Effectiveness, advantages and dangers
Very little is known scientifically about how to change your own attitudes or about the effects of doing so. There is a great deal of clinical and practical knowledge about these matters, however. Love one another is an old idea (but we can't do it yet). Quite a bit is known about persuading others (see chapter 13), mostly sales. Most of the attitudes mentioned above sound beneficial and have been advocated by outstanding philosophers, therapists, and wise people. But, the ramifications of broad general attitudes, such as "I'm in control of my life" or "tolerance of others," are so vast that the precise measurement necessary for science has not yet been done. The limited research findings (primarily about self-efficacy) are theory-oriented, proving only that thinking you are effective is associated with being effective. Research findings are not very practical thus far in terms of actually showing us how to build self-efficacy and gain control of our lives. The research will probably become more personally useful in the next 10 to 20 years.

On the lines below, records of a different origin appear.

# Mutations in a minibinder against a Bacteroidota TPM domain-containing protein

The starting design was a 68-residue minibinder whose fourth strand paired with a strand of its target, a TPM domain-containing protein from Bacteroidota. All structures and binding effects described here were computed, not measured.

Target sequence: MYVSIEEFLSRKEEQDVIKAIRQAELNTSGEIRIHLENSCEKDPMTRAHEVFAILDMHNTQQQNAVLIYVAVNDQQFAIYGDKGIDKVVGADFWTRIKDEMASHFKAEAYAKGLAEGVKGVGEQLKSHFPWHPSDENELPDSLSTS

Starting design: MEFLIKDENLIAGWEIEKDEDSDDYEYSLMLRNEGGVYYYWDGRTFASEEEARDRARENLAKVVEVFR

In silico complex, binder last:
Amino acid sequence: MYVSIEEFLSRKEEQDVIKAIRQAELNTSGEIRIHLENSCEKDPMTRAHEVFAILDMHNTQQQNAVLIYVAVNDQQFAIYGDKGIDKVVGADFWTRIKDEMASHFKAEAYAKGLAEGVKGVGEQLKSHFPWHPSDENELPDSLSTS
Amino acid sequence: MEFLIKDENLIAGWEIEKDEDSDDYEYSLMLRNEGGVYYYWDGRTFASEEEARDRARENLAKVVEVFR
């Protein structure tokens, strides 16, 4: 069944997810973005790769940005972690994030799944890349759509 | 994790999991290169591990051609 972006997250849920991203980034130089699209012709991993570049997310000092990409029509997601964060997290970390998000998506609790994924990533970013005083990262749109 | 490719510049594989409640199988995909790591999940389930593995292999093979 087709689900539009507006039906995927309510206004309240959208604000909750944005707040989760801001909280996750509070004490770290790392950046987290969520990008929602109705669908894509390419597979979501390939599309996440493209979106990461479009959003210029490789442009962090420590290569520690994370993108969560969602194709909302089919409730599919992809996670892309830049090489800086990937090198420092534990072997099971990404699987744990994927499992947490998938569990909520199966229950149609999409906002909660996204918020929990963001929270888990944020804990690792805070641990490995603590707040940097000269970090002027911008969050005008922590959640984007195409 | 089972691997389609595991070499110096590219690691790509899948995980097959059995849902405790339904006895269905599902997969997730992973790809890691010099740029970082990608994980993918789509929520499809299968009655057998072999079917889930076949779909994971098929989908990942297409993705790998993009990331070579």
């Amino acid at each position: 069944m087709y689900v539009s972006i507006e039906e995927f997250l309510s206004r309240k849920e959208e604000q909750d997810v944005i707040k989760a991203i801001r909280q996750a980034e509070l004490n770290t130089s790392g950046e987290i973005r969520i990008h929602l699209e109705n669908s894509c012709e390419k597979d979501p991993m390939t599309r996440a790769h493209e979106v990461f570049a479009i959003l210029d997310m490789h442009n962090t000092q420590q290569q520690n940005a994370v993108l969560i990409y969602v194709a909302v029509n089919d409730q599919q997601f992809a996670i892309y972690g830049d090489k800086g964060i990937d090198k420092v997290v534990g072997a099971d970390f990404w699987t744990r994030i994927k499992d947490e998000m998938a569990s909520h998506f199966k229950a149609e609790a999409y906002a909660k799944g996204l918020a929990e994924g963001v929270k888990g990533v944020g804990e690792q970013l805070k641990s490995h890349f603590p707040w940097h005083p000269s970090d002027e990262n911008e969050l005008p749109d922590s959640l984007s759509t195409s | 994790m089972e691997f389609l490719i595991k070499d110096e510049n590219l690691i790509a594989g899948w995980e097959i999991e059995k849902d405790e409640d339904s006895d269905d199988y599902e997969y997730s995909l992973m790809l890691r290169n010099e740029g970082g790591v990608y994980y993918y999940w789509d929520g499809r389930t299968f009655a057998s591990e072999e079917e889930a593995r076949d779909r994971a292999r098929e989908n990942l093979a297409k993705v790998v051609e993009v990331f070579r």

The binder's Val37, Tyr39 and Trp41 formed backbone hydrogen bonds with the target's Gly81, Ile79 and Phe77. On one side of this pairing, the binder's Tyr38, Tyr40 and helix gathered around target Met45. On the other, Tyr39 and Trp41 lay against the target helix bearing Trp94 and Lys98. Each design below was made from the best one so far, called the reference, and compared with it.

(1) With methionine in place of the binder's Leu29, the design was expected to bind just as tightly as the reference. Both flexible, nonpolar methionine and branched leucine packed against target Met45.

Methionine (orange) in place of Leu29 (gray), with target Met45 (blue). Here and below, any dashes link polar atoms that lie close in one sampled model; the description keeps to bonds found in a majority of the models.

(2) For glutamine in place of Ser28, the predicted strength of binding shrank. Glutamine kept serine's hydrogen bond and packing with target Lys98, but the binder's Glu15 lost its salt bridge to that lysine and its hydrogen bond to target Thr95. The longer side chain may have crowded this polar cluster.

There are no known dangers but some are conceivable: beliefs in self-efficacy may exaggerate how much control you actually have and could lead to an unrealistic sense of self-responsibility; a demanding philosophy of life may increase stress and guilt; an accepting attitude based on determinism may reduce your zeal to wipe out injustice and so on. These risks seem small relative to the gains some of these attitudes might yield.